The easiest no-nonsense page I use is http://www.swpc.noaa.gov/pmap/pmapN.html I’m mainly interested when there’s a chance of an aurora in New Hamsphire, so I haven’t used that page much lately. Lessee, you’ll want the SH version too, yep, that’s at http://www.swpc.noaa.gov/pmap/pmapS.html . Perhaps the best starting point is http://www.swpc.noaa.gov/pmap/index.html

January 31, 2009 10:47 pm

Foinavon:
A few readings on statistical thermodynamics:
Engel, Thomas and Reid, Philip J. Thermodynamics, Statistical, Thermodynamics, & Kinetics. 1st. edition. 2007. Pearson Education, Inc. Chapter 14 and subsequent chapters.

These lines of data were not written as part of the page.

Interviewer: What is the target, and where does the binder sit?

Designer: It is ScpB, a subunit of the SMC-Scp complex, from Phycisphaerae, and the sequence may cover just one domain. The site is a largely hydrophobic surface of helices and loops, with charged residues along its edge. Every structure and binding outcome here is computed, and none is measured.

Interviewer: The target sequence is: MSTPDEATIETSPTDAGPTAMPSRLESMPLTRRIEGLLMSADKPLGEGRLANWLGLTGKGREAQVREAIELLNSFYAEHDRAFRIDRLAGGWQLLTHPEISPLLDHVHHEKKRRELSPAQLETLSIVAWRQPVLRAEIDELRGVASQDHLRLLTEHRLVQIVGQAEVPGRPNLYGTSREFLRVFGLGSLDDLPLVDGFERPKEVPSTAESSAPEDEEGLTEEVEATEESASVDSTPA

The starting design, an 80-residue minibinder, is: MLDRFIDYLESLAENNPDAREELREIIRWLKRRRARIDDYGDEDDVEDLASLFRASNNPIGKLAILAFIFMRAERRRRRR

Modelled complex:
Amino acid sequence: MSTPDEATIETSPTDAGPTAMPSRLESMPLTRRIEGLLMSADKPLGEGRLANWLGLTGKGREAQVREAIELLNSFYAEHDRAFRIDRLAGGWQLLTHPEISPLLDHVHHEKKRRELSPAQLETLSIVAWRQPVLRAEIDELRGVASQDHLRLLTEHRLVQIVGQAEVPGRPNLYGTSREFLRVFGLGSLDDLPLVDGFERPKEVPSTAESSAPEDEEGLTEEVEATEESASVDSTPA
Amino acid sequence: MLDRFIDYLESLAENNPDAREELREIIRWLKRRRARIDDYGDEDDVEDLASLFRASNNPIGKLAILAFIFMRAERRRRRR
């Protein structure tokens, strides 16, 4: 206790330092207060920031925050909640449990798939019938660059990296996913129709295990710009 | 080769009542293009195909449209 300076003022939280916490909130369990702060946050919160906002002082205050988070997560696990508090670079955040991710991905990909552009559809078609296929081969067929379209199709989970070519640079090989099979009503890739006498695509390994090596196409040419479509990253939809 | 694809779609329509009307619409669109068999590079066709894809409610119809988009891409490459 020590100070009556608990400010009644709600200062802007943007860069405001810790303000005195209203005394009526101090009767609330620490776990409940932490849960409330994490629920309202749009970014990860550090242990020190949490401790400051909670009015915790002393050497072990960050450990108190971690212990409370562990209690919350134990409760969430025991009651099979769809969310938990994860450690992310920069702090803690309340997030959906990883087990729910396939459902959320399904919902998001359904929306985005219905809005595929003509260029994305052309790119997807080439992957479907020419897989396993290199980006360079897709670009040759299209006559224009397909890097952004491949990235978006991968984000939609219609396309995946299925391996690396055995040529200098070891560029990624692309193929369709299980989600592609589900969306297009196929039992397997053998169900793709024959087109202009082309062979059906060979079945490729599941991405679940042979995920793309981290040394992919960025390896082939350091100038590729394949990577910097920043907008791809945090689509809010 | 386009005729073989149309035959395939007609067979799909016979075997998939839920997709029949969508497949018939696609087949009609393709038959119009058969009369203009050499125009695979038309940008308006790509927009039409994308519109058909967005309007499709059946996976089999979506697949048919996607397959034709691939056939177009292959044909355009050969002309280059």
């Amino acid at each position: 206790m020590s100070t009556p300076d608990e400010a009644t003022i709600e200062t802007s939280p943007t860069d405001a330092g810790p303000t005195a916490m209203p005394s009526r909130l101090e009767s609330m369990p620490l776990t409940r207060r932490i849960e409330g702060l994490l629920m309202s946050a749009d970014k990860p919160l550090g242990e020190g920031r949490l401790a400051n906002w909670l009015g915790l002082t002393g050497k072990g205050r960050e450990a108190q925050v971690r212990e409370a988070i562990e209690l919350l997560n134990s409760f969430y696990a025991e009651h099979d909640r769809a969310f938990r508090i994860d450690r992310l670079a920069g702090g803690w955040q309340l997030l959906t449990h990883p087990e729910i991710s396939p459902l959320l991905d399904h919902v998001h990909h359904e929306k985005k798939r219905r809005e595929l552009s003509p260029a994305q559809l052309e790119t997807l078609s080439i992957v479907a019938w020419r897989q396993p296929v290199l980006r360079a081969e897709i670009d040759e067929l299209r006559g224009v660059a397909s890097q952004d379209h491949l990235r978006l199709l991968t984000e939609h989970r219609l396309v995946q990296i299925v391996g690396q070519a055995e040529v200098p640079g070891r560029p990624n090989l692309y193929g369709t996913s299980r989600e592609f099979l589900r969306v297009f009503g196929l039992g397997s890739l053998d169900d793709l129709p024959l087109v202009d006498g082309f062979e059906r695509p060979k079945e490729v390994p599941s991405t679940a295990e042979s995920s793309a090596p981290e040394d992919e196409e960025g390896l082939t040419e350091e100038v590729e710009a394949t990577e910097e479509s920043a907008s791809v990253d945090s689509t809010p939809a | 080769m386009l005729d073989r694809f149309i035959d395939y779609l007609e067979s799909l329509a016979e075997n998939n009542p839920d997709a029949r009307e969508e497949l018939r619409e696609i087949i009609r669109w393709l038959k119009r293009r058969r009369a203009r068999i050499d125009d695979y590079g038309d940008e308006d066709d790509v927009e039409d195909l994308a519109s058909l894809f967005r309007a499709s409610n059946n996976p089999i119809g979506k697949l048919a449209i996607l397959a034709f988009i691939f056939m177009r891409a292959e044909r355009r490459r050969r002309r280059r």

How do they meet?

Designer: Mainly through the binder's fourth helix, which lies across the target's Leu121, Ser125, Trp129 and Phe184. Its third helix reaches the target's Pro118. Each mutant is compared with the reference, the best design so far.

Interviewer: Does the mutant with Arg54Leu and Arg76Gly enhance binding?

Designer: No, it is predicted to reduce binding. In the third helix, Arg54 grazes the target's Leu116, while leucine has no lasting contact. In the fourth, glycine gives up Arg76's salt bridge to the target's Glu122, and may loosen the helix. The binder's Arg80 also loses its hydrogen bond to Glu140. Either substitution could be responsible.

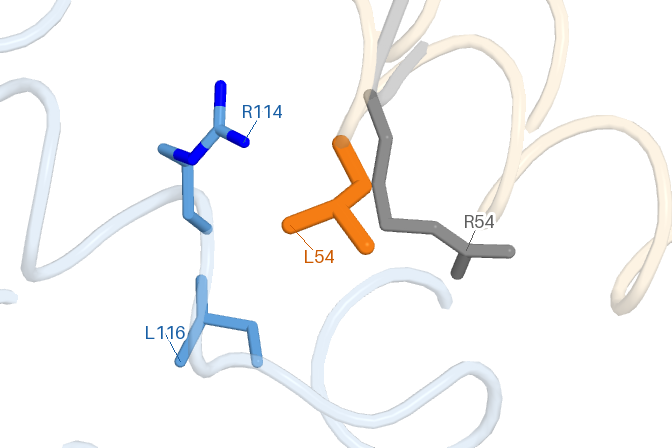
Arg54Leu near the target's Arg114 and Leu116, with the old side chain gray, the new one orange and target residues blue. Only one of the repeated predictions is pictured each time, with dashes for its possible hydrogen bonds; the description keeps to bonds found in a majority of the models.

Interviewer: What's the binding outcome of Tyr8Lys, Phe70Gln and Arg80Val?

Hutchenson, John S. (2005). Quantum Energy Levels in Atoms, Connexions, Module.
Pitts, Donald and Sissom, Leighton. Heat Transfer. 1998. McGraw-Hill.

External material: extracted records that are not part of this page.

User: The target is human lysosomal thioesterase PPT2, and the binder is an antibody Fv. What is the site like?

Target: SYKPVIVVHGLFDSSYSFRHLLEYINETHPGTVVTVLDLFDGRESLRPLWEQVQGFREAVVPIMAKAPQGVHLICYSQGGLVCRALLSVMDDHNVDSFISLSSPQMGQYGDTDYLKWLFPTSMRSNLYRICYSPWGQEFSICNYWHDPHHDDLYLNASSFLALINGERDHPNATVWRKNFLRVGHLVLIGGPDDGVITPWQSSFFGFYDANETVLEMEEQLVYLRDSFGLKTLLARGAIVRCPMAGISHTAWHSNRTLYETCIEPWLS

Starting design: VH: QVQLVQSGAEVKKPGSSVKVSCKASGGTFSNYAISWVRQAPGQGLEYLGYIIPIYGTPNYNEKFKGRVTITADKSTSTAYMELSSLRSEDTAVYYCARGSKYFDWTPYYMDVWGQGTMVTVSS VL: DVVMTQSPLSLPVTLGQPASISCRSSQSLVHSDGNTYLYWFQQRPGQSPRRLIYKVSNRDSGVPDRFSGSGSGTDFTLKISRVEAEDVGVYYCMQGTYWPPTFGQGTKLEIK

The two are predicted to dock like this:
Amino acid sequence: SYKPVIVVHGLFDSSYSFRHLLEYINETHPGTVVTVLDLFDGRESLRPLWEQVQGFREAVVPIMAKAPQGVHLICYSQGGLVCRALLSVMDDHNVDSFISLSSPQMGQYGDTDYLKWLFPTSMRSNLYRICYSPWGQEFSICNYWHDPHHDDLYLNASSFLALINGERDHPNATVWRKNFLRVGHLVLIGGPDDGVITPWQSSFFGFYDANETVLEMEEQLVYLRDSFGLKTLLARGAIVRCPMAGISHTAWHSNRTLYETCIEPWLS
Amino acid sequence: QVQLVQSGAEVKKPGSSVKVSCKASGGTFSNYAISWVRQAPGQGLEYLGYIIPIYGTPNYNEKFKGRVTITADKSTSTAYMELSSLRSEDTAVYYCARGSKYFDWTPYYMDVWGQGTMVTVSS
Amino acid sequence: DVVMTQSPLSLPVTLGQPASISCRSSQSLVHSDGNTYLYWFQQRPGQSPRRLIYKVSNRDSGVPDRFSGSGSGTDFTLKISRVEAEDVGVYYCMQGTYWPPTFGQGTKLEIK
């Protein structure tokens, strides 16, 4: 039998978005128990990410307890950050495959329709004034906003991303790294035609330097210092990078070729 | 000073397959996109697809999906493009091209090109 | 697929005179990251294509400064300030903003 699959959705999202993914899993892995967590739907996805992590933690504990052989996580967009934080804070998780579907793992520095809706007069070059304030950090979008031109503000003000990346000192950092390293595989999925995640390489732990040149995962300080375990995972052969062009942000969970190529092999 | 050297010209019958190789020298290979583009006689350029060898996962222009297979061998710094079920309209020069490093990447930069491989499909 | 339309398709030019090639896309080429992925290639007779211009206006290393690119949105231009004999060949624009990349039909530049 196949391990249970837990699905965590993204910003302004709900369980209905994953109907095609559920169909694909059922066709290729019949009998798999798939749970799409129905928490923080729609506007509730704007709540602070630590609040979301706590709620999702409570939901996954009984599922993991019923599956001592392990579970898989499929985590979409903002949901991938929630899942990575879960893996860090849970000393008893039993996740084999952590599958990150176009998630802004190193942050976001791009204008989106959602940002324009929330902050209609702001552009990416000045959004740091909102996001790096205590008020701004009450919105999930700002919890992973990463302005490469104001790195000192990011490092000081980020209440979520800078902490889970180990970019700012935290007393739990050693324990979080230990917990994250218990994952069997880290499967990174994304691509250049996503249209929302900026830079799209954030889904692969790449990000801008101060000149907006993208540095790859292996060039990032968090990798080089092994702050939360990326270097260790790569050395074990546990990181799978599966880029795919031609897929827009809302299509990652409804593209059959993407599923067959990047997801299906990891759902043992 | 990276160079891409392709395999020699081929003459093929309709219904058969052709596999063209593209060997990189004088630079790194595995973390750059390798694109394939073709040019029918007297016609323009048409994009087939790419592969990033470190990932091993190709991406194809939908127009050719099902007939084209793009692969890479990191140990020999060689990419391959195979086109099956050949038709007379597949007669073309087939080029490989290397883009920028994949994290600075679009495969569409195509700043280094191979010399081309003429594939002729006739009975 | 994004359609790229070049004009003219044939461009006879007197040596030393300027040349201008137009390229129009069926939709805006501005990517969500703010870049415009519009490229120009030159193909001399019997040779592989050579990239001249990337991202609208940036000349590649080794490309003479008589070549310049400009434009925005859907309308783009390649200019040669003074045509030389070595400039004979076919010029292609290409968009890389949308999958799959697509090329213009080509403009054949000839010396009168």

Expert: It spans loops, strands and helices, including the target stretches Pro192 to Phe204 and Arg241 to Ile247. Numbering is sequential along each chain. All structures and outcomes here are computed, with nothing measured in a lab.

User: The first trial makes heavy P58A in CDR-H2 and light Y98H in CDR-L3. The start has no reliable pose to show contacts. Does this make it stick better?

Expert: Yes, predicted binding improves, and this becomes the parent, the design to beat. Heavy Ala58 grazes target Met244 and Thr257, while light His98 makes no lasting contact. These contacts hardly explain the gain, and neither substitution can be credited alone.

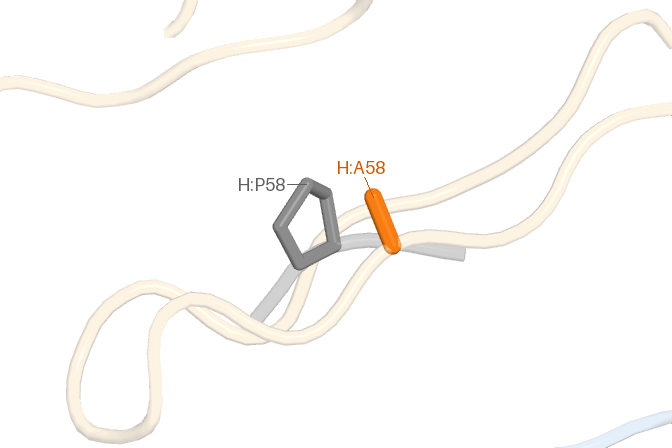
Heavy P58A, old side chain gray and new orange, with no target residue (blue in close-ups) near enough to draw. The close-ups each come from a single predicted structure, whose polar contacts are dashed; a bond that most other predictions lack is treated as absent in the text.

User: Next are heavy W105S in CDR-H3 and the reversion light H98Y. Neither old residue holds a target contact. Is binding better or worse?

Glaser, Roland. (2005). Biophysics. Berlin Heidelberg, Germany: Springer-Verlag. Pp. 5-80
Again, and for the last time, not including macrophysical parameters doesn’t mean that molecules and supramolecules are not thermodynamic systems. The confusion resides on believing that the molecular thermal processes are not stochastic. Would you say that the laws of thermodynamics do not work on single molecules, atoms, supramolecules or subnuclear particles, and that these are not thermodynamic systems? Perhaps you are referring to an impossibility of single molecules to absorb and emit energy or don’t make work (W)?

John F. Hultquist
February 7, 2009 3:40 pm

From: JFH
Anthony,
This article may be useful regarding the Sudden Stratospheric Warming discussion. [Source and Abstract below] The emphasis is not the same and it is of a “minor SSW” event and it is only of a sample of one. But, it claims showing the cause of the anomaly to be within the atmosphere and to have initiated in the midlatitudes.

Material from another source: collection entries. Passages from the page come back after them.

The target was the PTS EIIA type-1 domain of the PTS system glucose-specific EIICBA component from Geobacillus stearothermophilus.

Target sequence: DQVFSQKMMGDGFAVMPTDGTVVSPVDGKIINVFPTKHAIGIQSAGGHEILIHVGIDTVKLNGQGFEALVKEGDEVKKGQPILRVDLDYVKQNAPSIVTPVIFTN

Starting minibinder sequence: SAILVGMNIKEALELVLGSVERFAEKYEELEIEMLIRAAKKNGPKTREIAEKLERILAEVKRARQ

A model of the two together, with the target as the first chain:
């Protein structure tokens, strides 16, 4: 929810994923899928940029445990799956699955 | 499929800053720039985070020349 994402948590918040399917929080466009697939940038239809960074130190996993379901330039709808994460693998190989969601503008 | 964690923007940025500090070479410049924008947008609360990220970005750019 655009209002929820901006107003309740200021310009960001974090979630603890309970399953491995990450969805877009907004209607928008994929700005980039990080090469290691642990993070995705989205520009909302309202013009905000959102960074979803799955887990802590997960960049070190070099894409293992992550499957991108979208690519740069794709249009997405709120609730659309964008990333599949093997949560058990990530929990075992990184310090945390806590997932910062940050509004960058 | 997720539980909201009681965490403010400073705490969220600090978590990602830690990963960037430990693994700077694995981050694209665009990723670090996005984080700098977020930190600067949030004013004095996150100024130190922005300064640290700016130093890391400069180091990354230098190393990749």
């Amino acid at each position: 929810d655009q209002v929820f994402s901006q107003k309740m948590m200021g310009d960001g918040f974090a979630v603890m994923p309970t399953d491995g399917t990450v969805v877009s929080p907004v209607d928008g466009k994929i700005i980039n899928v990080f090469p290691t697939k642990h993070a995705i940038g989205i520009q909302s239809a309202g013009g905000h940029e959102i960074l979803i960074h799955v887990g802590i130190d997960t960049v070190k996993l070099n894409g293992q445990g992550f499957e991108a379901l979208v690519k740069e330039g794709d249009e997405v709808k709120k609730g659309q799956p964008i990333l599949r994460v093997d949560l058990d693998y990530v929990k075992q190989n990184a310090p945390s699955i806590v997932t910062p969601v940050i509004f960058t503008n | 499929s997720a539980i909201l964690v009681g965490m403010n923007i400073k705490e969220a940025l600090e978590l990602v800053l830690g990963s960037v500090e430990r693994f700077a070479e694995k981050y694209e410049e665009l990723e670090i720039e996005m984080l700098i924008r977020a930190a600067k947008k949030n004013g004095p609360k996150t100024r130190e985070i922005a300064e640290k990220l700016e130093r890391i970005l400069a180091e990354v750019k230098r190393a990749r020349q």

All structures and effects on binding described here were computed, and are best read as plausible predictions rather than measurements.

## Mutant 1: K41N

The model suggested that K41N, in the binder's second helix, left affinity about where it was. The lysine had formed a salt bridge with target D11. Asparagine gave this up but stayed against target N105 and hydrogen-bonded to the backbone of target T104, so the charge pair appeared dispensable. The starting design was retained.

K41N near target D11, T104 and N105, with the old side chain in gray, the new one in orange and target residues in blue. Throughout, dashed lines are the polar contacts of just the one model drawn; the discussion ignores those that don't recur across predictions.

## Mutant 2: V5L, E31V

The Minor Stratospheric Warming of January 1989: Results from STRATAN, a Stratospheric-Tropospheric Data Assimilation System
In NOTES AND CORRESPONDENCE (January 1992) Monthly Weather Review, Volume 120, Issue 1, January 1992, pp. 221-229.
Find here: http://ams.allenpress.com/archive/1520-0493/120/1/pdf/i1520-0493-120-1-221.pdf
ABSTRACT: [lead author: Stephen D. Steenrod]
Using a stratospheric-tropospheric data assimilation system, referred to as STRATAN, a minor sudden stratospheric warming that occurred in January 1989 is investigated. The event had a maximum influence on the stratospheric circulation near 2 hPa. The zonal mean circulation reversed briefly in the polar region as the temperature increased 34 K in 3 days. The cause of the warming is shown to be the rapid development and subsequent movement of a warm anomaly, which initially developed in the midlatitudes. The development of the warm anomaly is caused by adiabatic descent, and the dissipation by radiative cooling. A brief comparison with the NMC analysis and temperature sounding data is also presented.